**Work instruction**
Below are lines of data; count those that contain "meets" and give the total alone.

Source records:
....

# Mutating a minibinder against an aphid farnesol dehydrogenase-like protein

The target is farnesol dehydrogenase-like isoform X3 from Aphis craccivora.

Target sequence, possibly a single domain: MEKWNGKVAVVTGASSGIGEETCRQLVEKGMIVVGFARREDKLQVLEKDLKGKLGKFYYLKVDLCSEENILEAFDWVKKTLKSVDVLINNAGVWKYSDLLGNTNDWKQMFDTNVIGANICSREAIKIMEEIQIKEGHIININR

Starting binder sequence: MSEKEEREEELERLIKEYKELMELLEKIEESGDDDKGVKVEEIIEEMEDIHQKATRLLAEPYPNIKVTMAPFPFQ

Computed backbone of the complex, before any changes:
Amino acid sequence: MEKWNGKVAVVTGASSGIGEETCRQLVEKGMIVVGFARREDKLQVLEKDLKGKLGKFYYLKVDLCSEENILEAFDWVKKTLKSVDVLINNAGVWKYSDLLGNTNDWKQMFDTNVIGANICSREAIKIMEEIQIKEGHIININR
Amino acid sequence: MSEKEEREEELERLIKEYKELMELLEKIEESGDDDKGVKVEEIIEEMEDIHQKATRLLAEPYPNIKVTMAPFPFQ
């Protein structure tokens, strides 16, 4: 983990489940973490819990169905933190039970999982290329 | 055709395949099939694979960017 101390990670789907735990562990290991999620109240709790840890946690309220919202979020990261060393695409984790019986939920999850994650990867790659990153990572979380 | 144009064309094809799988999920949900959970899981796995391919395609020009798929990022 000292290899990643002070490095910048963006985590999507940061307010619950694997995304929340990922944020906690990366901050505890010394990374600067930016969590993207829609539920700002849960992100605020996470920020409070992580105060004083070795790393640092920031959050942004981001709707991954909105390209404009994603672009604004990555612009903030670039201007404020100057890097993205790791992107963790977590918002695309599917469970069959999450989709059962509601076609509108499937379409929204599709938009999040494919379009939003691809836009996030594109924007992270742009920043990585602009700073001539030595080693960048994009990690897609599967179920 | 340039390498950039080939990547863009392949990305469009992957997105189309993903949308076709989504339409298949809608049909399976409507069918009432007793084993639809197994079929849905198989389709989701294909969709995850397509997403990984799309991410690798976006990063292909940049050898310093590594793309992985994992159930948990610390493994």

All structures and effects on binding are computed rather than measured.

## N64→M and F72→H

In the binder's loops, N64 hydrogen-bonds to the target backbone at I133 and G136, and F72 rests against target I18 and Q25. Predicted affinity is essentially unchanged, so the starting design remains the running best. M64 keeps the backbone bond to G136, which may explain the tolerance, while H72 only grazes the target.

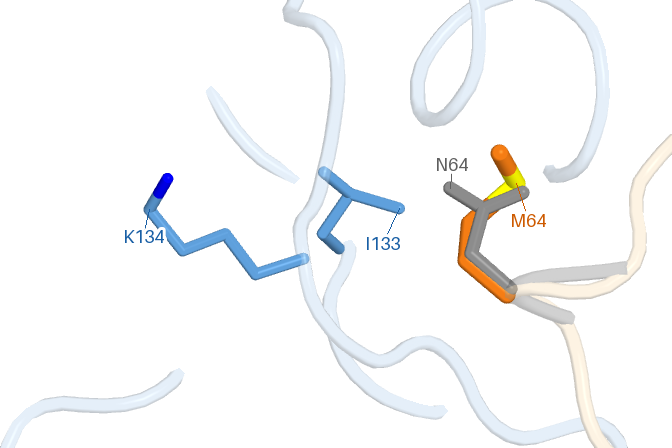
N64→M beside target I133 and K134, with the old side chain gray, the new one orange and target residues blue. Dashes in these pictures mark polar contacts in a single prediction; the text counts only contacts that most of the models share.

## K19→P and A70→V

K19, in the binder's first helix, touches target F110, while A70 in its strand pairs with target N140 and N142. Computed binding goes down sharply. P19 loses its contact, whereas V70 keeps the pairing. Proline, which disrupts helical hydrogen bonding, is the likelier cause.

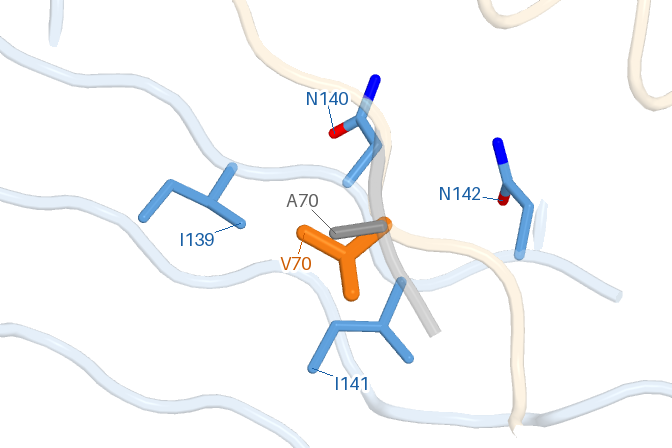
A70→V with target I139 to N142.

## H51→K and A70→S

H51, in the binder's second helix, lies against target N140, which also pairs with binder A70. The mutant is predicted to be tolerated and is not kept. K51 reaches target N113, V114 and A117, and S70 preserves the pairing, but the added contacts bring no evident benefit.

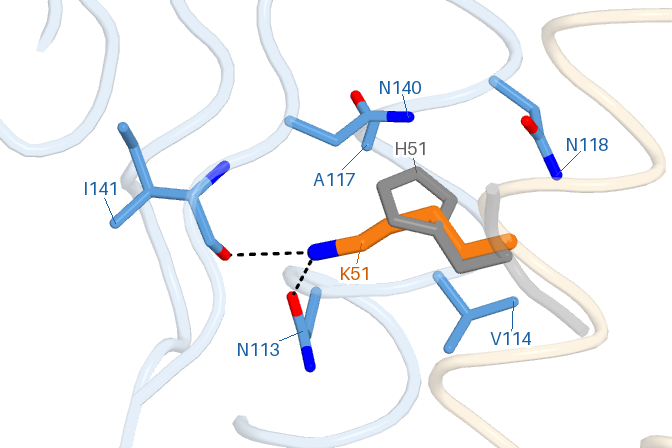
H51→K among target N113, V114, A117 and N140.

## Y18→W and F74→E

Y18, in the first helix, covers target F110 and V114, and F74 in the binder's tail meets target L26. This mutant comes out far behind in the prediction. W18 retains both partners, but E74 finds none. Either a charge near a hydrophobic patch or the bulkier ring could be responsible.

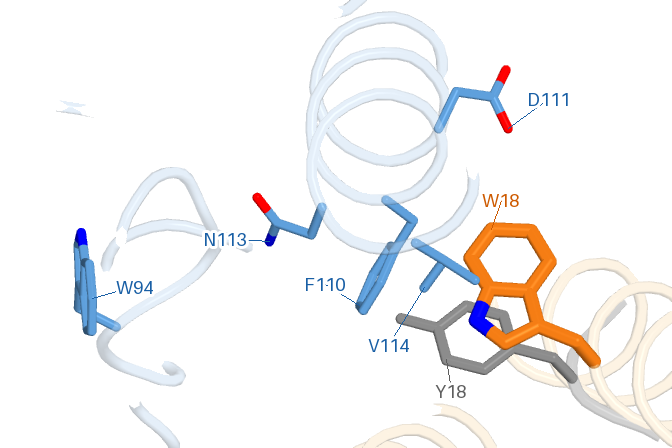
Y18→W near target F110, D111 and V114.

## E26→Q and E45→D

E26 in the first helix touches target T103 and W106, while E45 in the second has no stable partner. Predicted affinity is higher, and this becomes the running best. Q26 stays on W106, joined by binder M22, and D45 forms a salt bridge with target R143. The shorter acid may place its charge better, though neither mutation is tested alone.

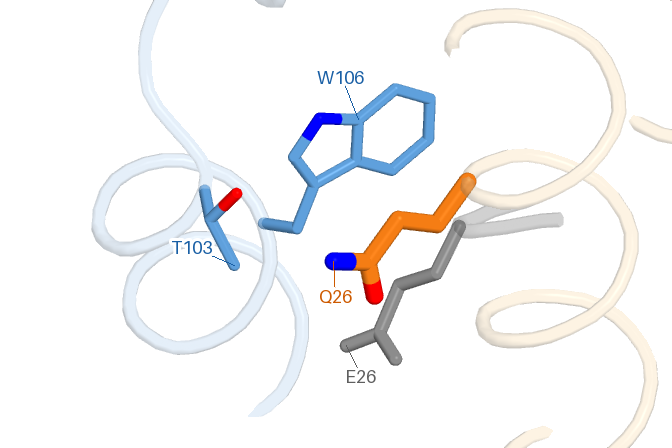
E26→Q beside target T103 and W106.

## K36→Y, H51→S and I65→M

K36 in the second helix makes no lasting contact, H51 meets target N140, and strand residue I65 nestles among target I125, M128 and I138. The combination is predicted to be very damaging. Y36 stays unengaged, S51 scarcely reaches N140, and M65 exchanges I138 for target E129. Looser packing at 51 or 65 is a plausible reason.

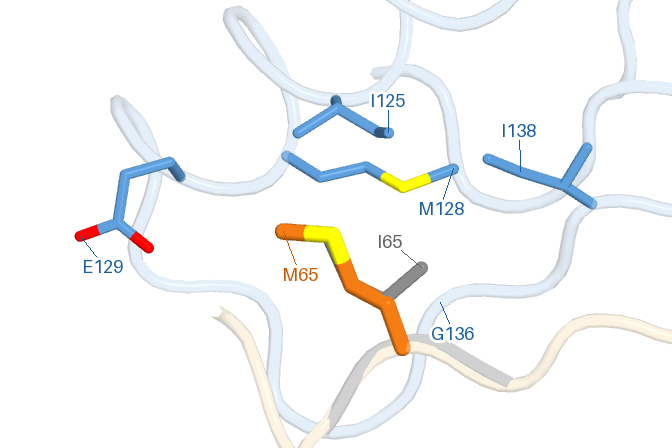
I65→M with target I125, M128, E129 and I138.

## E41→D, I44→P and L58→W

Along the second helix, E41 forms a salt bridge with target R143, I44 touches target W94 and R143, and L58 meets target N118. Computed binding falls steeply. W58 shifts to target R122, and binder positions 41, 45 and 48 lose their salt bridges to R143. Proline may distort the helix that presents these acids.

....

**Response to the task**
3